Apart from evidence derived from the interrogation of suspects and five foreigners whom the police believe were waiting for transplants and the testimony of Khan and other men whose kidneys were allegedly stolen, the police recovered letters and e-mail messages from 48 foreigners inquiring about transplants from Dr. Kumar's office. According to Gurgaon police, touts canvassed Delhi and other cities to recruit donors, focusing on the poor and unemployed. Some were allegedly asked if they wanted to sell a kidney for $1,000 to $2,500.

Khan, an unemployed laborer who earns about $2 a day when he is lucky enough to find work, says that the offer of a steady job was simply too good to pass up, and even though he was kept waiting for almost two weeks in a house with a couple guys with rifles stationed outside it, he didn't complain because he was well fed and they promised he would be paid for his time. Only when the blood test was administered did he begin to catch on. "I asked why I needed a blood test, and one of the guys pointed his gun at me and told me not to ask pointless questions if I wanted to live," he said, casually leaning against the wall on the balcony outside the isolation ward at Gurgaon Civil Hospital. Lifting up his shirt, he reveals a puckered, 10-inch incision in his side, stitched together with broad exes of black surgical thread. "When I heard that my kidney had been removed, for a long time I was in shock," he reflects. Khan, who supports five children, his mother and two sisters, has no marketable skills, and doctors say that he will no longer be able to perform the backbreaking labor that he's used to doing. "I keep thinking about how I will live now." He says he received no payment for his kidney.

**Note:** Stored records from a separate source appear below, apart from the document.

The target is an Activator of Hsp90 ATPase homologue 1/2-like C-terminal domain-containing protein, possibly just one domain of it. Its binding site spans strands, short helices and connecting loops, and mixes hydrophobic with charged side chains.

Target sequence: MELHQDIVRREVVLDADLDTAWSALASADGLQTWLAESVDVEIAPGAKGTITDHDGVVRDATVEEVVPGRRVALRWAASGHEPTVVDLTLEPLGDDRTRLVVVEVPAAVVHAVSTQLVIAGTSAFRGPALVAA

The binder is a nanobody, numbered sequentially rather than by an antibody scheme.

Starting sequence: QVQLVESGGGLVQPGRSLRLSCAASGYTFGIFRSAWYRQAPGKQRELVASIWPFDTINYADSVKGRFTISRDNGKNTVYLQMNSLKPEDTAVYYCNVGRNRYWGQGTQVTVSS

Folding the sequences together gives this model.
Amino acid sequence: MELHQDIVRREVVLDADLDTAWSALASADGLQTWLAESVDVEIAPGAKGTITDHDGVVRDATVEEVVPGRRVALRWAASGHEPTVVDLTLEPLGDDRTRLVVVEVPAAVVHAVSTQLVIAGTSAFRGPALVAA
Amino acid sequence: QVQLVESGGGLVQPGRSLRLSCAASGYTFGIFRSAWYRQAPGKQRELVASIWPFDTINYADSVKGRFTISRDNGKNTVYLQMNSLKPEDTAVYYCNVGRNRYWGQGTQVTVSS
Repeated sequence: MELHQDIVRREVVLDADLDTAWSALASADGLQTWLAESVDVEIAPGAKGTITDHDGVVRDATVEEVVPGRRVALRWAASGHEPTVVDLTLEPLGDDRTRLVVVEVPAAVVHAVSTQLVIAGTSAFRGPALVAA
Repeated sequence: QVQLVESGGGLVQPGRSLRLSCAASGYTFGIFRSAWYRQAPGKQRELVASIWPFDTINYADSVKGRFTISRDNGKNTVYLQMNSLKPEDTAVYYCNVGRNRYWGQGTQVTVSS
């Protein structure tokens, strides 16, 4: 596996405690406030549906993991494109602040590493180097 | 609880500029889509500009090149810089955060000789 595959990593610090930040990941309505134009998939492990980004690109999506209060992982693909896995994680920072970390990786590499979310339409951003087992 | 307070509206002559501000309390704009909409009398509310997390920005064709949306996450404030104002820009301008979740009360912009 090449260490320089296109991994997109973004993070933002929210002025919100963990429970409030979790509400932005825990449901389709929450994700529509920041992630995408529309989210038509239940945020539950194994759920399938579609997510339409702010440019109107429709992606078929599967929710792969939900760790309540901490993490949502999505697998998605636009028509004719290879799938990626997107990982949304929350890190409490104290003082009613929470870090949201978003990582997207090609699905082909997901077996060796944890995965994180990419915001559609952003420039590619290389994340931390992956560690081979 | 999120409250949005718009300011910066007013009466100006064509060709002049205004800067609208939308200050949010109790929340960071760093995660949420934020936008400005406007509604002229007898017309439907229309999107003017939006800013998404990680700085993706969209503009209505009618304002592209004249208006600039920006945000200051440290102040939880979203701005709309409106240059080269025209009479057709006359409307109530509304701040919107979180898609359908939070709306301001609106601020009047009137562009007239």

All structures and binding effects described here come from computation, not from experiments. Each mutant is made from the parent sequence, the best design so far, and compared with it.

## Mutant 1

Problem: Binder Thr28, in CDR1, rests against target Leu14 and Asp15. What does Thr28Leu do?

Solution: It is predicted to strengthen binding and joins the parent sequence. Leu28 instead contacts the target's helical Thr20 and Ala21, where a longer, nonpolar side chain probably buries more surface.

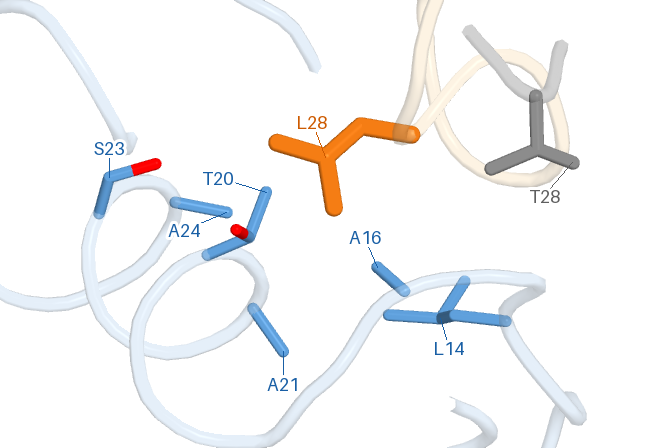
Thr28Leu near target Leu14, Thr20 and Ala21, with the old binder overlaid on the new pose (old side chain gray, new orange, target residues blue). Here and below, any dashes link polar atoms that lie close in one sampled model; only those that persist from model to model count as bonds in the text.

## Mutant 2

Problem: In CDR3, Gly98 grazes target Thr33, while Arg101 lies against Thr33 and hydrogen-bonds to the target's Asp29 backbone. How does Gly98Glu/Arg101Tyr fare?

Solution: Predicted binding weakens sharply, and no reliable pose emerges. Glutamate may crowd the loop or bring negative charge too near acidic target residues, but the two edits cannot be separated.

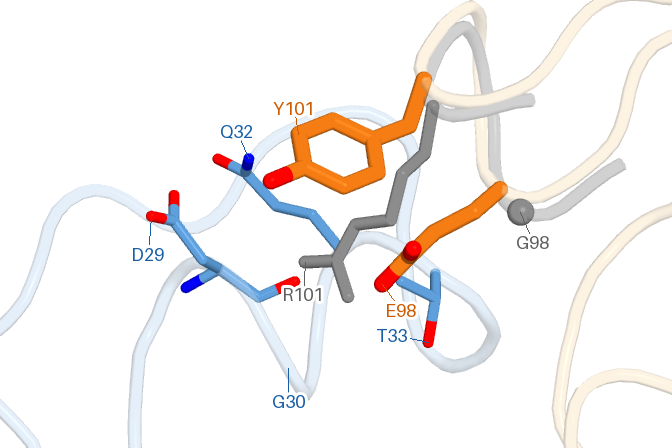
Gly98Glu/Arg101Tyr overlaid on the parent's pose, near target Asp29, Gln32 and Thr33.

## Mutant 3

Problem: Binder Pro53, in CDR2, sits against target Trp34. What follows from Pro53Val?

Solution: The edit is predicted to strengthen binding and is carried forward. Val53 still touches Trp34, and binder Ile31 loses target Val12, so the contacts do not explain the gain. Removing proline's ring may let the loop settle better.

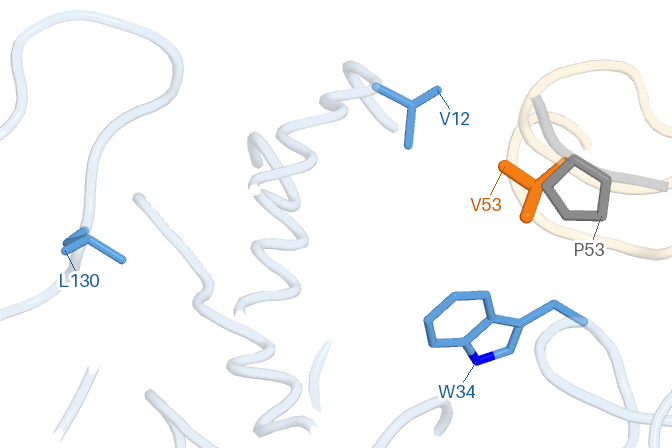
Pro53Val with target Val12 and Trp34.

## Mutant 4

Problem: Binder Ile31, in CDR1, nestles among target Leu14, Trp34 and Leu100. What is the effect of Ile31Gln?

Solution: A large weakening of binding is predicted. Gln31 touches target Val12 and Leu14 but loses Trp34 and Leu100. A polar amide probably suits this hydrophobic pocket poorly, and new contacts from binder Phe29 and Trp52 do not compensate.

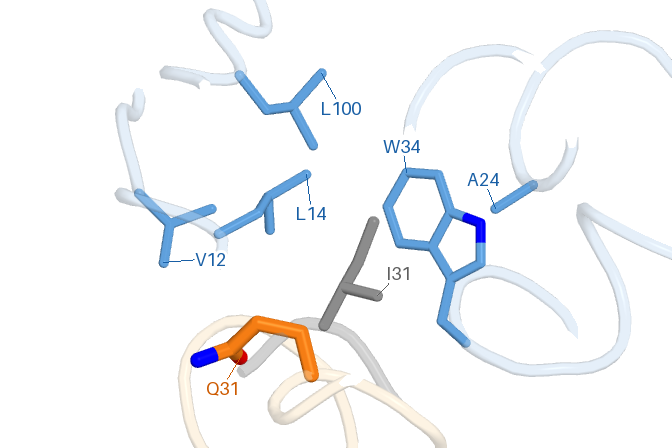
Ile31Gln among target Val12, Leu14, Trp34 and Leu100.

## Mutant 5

Naseem Mohammad, a 25-year-old laborer from Ahmedabad, in Gujarat, has a similar story. He was waiting for work at a labor market near the Old Delhi Railway Station when a man approached him with an offer for a three-month painting contract. He was taken to a house in Uttar Pradesh for two weeks, where his recruiters told him that they were waiting for a tender to be passed before the work could begin. "I didn't try to run, because I still thought I was going to get the job," he said outside the isolation ward. "Then one day they didn't give me anything to eat. They tested my blood. Then they gave me an injection. I asked them what was in it and why they were giving it to me, and they told me it was for my own good. Then I passed out." When he woke up, his kidney was gone. "I've gone before like this with people for 15-20 days work," he said. "Nothing like this has ever happened. Once I went to Mehrauli with a labor contractor to do road work. I didn't know this will happen. I'm in shock after this. What will I do?" He, too, says he received no money for his stolen organ.

Whether they volunteered and were cheated of their payoff or were drugged and robbed of their kidneys, there is no doubt Khan and Mohammed were victims of an inescapable, suffocating poverty that made them--like millions of others--vulnerable to all kinds of exploitation.

"They were easy prey," said Gurgaon deputy police commissioner Rakesh Arya.